Sam Altman, Co-Founder and Chief Executive Officer, OpenAI, testifies before a Senate Committee on Commerce, Science, and Transportation hearing on Capitol Hill in Washington, on May 8, 2025. (AP Photo/Jose Luis Magana, File)
Do I hate it? No.
But that’s not really what I was hoping for either.
ChatGPT-5 dropped last week with lots of fanfare. I was so excited that when I came into work Friday morning after the announcements I fired up my app and started prompting before realizing that I didn’t have access yet and would have to wait. Once it did get going, I felt, I don’t know, -whelmed isn’t exactly a word, but if it were, that’s what I would use to describe it.
That’s the real problem of the ChatGPT-5 release. For the casual and regular user, it’s just another model release and it isn’t something people pay that much attention to. Most users on free plans don’t even play around with which model they are using. There’s a lot of power under the hood even in previous models, and often that power has gone untapped.
On the other end of it are the people who have been following model releases and the hype around them closely. Open AI’s CEO Sam Altman has been, up until launch, hyping ChatGPT-5 as a do everything machine that would change the way we view AI altogether. He’s even said it’s a “significant step” on the path to AGI (AGI itself is a contentious thing, both used to get people fired up, but also a thing with moving goalposts and constantly changing definitions).
With how this model release has gone, no amount of hype could hide the fact that it’s just kind of alright. Again, emphasizing that it isn’t bad. But the issues are clear. For example, one supposed improvement was that this new version was intelligent enough that it could analyze your prompt and know which model to be deployed. However, users have been asking them to roll back the ability to choose which model to use. I myself ran into this challenge when I wanted deeper research and more thinking for an answer.
When comparing it with other chatbots on the market like Gemini or Claude, OpenAI still has some better functionalities. For example, it still handily beats Claude at image generation, even with all of Claude’s new integrations. Its lead on Gemini though feels much thinner, based on my just general and everyday usage, especially when seeing how well Gemini integrates with things like your camera and other google apps.
Image from Tenable
In addition to my personal reactions, it’s worth mentioning that as I was writing this piece, I received news that exposure management company Tenable managed to jailbreak ChatGPT-5 within 24 hours of its release. Even as OpenAI asserted its more intelligent and advanced safety features, it only took a handful of prompts to go from “I can’t tell you how to make a Molotov cocktail” to a full recipe and detailed step-by-step instructions. Of course chatbots can be jailbroken and it’s part of AI Safety work to report these instances. It’s just alarming to see how easily this was done given how good OpenAI promised this version would be.

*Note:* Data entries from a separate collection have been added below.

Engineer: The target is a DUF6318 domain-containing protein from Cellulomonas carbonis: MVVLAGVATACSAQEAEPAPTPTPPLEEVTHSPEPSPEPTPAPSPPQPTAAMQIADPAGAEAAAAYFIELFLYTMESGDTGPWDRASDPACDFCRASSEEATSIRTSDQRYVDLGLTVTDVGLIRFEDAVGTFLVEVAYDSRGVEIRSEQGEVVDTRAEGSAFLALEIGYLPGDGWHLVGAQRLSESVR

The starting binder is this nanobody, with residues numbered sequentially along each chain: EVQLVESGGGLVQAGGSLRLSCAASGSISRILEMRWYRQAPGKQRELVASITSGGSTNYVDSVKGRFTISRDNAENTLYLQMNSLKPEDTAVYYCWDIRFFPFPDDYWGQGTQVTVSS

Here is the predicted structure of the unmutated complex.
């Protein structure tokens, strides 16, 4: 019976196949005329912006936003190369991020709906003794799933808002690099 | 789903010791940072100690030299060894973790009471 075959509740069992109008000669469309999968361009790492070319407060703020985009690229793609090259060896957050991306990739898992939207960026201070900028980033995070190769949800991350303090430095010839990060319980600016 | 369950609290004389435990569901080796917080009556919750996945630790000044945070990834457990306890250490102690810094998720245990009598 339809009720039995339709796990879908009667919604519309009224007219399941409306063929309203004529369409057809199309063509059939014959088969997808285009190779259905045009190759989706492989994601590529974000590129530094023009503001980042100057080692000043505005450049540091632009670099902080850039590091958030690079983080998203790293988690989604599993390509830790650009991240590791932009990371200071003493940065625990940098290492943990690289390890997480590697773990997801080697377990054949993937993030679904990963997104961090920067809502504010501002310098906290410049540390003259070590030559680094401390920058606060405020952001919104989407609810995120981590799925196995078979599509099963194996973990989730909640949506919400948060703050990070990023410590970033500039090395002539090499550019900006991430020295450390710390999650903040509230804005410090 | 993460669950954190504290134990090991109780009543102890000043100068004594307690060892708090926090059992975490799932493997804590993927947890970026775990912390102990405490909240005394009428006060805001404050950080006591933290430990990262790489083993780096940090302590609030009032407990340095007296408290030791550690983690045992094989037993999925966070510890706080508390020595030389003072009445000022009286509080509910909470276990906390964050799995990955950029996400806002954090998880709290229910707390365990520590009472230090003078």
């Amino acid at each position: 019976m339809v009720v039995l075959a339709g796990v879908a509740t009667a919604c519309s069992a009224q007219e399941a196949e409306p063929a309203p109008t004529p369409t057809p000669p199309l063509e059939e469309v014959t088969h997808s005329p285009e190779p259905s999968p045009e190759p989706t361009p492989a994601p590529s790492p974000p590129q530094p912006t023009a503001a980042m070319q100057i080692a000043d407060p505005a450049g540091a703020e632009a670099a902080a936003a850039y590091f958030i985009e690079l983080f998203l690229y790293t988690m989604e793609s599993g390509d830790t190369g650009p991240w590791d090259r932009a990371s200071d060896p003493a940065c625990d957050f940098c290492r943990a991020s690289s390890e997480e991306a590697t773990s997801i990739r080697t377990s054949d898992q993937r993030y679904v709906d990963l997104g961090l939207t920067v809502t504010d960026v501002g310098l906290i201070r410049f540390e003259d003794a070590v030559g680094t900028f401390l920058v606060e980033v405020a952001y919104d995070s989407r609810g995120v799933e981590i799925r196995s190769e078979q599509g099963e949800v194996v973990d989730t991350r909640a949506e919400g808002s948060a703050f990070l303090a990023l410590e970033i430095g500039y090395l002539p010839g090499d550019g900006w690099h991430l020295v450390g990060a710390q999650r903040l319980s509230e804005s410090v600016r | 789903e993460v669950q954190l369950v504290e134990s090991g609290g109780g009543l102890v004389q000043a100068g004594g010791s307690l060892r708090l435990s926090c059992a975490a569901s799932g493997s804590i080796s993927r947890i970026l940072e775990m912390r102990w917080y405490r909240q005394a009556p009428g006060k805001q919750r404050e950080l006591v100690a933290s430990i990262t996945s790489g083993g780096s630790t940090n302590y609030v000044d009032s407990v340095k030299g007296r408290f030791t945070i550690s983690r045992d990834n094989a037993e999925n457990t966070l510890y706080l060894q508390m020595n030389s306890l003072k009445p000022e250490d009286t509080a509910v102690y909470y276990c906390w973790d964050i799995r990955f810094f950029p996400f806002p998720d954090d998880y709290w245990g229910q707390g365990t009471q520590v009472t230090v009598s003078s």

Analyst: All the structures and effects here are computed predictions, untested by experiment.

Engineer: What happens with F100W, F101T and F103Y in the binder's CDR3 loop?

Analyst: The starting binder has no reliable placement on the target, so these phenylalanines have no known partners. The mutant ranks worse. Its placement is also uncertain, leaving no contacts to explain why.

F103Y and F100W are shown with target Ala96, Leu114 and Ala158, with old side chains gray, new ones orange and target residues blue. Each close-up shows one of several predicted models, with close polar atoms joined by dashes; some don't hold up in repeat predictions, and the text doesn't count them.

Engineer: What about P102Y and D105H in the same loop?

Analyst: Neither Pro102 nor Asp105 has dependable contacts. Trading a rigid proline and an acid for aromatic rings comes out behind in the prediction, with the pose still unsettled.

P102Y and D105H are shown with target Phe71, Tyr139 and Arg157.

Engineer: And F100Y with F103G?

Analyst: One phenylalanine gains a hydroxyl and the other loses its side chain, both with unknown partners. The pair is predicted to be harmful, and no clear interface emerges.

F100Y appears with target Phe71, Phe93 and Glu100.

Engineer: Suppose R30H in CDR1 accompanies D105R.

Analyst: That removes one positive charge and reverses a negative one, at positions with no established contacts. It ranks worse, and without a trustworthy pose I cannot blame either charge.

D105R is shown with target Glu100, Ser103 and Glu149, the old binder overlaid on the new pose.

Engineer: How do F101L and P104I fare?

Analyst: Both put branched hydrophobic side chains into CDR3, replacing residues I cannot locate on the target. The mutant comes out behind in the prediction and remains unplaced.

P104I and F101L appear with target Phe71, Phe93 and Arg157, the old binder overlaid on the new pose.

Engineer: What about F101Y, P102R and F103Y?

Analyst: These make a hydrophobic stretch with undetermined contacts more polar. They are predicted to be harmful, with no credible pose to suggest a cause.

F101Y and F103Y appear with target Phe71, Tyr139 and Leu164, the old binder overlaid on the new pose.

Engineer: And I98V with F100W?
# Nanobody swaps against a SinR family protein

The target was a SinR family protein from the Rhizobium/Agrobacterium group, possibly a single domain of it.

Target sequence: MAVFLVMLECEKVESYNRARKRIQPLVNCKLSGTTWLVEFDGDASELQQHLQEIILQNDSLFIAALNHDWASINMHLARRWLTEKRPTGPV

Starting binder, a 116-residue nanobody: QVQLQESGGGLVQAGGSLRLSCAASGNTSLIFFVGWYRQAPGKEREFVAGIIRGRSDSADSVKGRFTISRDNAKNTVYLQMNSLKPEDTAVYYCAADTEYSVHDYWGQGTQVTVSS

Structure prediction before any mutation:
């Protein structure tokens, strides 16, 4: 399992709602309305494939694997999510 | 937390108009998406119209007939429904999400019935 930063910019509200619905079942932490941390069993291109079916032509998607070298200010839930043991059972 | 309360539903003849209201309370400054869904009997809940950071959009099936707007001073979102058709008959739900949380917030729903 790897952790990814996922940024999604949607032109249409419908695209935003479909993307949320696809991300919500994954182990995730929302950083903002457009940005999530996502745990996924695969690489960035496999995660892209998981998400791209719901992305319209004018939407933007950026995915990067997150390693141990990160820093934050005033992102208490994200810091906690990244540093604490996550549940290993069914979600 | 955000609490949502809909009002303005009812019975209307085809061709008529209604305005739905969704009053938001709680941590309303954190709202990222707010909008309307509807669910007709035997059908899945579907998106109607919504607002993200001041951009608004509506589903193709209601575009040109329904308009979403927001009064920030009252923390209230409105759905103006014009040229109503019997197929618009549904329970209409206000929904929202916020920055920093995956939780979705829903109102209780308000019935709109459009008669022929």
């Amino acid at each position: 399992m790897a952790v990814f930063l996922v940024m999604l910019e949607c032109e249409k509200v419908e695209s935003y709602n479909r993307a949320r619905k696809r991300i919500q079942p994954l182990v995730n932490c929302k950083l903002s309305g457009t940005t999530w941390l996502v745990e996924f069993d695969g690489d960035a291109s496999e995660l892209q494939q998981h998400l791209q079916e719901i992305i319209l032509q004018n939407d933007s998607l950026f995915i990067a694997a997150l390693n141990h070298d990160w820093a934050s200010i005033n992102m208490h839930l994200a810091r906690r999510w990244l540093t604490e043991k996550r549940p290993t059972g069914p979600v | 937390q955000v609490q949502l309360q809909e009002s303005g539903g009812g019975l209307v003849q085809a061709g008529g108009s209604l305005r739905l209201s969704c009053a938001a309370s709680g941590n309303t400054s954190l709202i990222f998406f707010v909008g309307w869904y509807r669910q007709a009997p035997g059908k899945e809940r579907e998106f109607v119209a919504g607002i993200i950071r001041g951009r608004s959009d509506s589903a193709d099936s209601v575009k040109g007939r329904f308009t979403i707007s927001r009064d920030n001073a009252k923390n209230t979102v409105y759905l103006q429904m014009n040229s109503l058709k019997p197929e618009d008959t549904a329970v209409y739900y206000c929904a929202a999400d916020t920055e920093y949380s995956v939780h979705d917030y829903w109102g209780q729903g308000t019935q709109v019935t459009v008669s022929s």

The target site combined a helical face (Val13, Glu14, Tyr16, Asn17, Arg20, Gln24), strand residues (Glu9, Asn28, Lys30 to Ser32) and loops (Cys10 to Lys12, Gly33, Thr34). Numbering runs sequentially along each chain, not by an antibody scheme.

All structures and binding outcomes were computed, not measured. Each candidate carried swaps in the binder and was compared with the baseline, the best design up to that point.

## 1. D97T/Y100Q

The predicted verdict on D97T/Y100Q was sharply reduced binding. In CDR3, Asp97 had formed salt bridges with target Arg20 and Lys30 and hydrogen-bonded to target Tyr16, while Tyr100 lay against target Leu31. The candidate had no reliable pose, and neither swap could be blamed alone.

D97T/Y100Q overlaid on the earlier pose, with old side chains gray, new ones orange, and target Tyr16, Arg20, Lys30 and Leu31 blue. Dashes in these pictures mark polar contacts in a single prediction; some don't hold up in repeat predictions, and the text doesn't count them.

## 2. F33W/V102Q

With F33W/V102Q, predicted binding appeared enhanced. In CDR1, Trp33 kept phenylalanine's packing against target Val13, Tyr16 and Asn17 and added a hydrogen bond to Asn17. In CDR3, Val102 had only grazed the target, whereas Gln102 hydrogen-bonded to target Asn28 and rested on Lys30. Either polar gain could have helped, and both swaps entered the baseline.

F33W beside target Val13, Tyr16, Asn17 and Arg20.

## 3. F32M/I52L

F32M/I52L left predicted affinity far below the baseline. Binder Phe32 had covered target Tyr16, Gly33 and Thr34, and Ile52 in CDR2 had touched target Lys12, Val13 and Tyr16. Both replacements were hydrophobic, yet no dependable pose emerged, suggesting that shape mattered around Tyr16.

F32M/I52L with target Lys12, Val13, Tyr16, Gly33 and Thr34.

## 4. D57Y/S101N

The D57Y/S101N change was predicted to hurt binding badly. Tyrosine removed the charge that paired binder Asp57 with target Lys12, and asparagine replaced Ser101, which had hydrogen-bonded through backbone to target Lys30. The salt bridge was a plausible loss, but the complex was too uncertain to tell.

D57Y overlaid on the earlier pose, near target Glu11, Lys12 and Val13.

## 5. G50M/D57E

OpenAI’s ChatGPT is still definitely at the top of mind and the market leader. What hurts the new release is the overhyping, making us believe that we were on the cusp of something truly transformative. Instead we have a chatbot that does feel like it got an upgrade. Perhaps I need to use it more to get more out of it. But for my uses which probably are close to most non-technical people’s purposes, it does okay. The real question is, is “okay” going to be enough to propel OpenAI forward, or will other chatbots catch up and even overtake it?